Oberlin Alumni Magazine
The Power of Preservation
Dr. Dorothy Koster Washburn ’67's passion for archaeology led to generous gifts to support language study at Oberlin.
October 15, 2025
Annie Zaleski
Dr. Dorothy Koster Washburn ’67
Photo credit: Layla Wallerstein/The Oberlin Review
When Dr. Dorothy Koster Washburn ’67 was earning her doctorate in anthropology at Columbia University, students were tested in four fields: archeology, cultural anthropology, linguistics, and physical anthropology. “I received this broad-based background in the study of human beings and how we live on this earth—including how we create cultures and what allows some cultures to succeed and some to fall apart,” she says.
In the years since graduation, her research has focused on archaeology—a calling she discovered at Oberlin. During her second year, she overheard two classmates discussing a trip to an archaeological dig in Wyoming. Her ears perked up: As a child, she had been fascinated by an exhibition of ceramics in Mesa Verde National Park. “I remember standing in front of an exhibit case that had a bunch of ceramics and other artifacts. There was a little sign that asked, What are these? Because nobody at that time knew what they were. I never forgot that.”
Emboldened, she asked her classmates if she could join them on the dig, which was run by National Geographic and Harvard University’s Peabody Museum of Archaeology and Ethnology. “I applied, and that summer, I was on a train,” Washburn recalls. “It was in 1965—and I have never looked back.”
She spent her career studying geometric design on pottery and other decorated artifacts through the lens of mathematical principles. “Every summer, I would go to a different museum and record the designs in the pots, because without a huge database, I could not compare patterns across time and space or demonstrate the value of this approach,” Washburn explains. “To date, I have a database of over 20,000 signs that I personally have drawn.”

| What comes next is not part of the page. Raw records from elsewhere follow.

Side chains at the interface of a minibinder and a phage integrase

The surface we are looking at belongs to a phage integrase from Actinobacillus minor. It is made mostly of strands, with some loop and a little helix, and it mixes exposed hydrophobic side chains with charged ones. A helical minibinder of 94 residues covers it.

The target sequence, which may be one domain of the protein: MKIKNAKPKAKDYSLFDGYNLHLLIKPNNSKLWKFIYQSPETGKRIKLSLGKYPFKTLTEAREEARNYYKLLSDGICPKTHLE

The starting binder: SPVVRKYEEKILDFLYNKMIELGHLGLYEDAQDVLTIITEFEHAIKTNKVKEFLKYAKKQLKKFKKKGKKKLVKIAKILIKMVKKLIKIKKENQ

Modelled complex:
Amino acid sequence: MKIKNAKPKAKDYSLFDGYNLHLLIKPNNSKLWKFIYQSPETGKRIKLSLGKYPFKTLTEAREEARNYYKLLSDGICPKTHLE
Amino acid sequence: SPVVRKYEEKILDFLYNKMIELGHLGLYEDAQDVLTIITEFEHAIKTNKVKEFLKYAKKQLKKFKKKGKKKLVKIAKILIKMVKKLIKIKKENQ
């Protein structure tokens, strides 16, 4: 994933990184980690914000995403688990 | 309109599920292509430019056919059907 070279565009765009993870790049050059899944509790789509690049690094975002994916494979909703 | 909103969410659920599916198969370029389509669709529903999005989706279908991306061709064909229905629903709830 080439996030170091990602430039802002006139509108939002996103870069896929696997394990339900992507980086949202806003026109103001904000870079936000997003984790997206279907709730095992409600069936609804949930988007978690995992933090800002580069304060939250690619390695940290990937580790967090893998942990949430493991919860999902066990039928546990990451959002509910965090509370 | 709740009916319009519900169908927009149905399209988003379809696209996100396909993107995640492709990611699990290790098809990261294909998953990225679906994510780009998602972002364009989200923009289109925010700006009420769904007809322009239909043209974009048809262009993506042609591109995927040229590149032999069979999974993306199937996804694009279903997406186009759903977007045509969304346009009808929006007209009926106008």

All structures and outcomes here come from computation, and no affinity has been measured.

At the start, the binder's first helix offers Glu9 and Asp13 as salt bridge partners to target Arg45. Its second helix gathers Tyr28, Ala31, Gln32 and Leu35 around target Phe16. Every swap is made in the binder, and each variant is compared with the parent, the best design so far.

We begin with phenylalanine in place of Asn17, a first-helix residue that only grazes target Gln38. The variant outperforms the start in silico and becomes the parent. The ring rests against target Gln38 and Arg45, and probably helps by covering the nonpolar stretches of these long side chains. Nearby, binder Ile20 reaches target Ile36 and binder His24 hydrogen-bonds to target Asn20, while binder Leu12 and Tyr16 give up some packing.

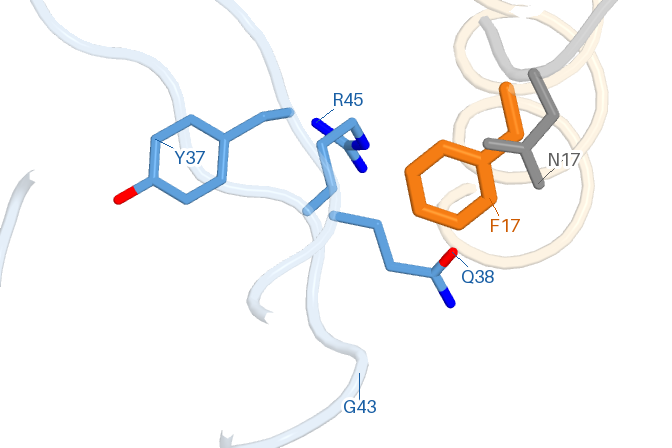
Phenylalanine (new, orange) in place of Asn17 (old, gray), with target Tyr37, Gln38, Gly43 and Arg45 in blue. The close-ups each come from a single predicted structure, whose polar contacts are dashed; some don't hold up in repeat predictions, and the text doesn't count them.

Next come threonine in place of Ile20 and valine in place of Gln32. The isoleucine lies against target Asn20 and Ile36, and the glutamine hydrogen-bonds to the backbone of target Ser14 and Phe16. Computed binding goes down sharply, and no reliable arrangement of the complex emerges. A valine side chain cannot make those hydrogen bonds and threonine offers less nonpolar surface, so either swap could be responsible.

Through this work, she met Hopi scholar Emory Sekaquaptewa, who introduced her to the Hopi language and to Katsina songs. “He said, ‘We are going to translate these songs, and we will show that the same principles voiced in these songs are what you see in your designs,’” Washburn says. She gathered tapes of Katsina songs and listened to them with Emory, who would write out the words in Hopi. Together with linguist Kenneth C. Hill, they published the transcriptions, English translations, and accompanying commentary in the 2015 book Hopi Katsina Songs.
Studying these texts “brought front and center how important language is to people,” Washburn says. “Emory always said that when a culture loses its language, it loses its culture, so you have to preserve these languages.”
In a nod to the importance of languages, Washburn made generous gifts to Oberlin to support both programming in Middle East and North Africa Studies (MENA) and a faculty position: the Dorothy Koster Washburn ’67 Endowed Lecturer in Arabic Language.
“From my appreciation of the nuance and the fundamental importance of a culture's ideas embedded in its language—if it's true for the Hopi, it's certainly true for every other culture and language,” she says. “I want to support the study of Arabic so that more people can learn the language and be able to understand its nuances.”